As historians and experts have pointed out, National Herald was really Jawaharlal Nehru’s newspaper. The historian and biographer of Nehru, Benjamin Zechariah, argues in his book that the newspaper really took birth out of Nehru’s political frustrations in the 1930s. As Zechariah says, the 1930s was a heady time for Indian nationalism. On one hand, the Government of India Act, 1935, in many ways upended the political system in India by granting autonomy to many provinces inside British India. On the other hand, the 1930s was also a period which saw the real emergence of reactionary forces both within and outside the Congress party.
“Faced with his own entanglement in the reactionary tendencies that controlled the Congress, in which he was unable to make an impact, Jawaharlal took refuge in journalism. In 1936, he began to consider running his own newspaper; on 9 September 1938, the inaugural issue of the National Herald appeared from Lucknow,” Zechariah notes.
National Herald and Free Speech
Despite the granting of autonomy to provinces by the 1935 Act, issues of free speech did not really go away. It only became more critical, and more complicated. As historians have argued, Govt of India Act, 1935 led to elections in several provinces of British India, of which the Congress won in seven out of 11 such provinces in 1937. After coming to power in these provinces, Congress was compelled to exercise a series of delicate manoeuvres. One such manoeuvre involved a careful balancing act, between showing support to the emerging revolutionary and militant movement, and trying to appear in front of the British authorities as a responsible political party that eschews notions of anarchy, but at the same time, appearing stridently nationalistic. The real irony of the situation, however, was that the real arbiters of what constituted acceptable, and what was construed as seditious, really rested with the British authority.

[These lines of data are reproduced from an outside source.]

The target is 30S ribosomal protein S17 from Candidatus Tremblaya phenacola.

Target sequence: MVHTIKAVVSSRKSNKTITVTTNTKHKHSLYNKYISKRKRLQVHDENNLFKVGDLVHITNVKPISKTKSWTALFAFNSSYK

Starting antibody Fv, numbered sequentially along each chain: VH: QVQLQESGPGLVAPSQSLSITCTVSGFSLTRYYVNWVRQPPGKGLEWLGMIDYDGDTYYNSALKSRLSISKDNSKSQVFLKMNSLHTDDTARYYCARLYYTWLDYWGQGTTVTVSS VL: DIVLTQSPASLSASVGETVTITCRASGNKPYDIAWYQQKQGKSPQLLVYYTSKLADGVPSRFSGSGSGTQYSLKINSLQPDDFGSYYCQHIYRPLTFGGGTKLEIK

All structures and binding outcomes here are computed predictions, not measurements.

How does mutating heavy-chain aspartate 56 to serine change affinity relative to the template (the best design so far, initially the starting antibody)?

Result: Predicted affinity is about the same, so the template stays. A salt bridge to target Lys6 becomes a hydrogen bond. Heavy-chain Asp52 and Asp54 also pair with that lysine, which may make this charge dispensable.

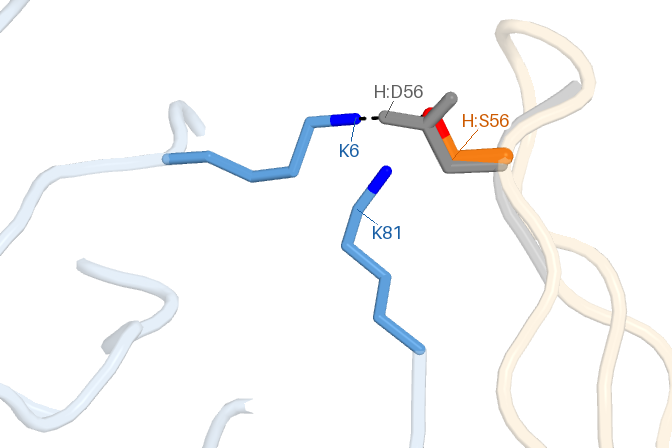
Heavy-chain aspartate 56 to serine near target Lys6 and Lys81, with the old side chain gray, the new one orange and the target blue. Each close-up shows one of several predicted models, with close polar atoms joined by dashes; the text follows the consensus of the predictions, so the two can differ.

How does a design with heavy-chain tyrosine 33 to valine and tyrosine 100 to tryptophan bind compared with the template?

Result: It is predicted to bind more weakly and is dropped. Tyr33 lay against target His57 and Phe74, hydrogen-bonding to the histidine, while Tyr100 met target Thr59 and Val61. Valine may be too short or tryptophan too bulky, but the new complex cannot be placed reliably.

The case of National Herald truly exemplifies this situation and there is an interesting anecdote to illustrate this. When the Second World War breaks out, and the British Raj had to draft Indian soldiers into the war, the move met with fierce resistance. As historian Devika Sethi notes, the political atmosphere in the immediate aftermath of the outbreak of the War was one of defiance. And newspapers became the cauldron of what the British thought to be anti-War propaganda. But there is a complexity. For instance, in October 1940, a report from the Intelligence Bureau quoted Vinoba Bhave, the great Gandhian leader, as having given a speech where Bhave was alleged to have told a gathering of 300 that there really was no choice between “Hitler and the British and that it would therefore be a sin for Indians to join in a fight against people [the Germans] with whom they had no enmity.”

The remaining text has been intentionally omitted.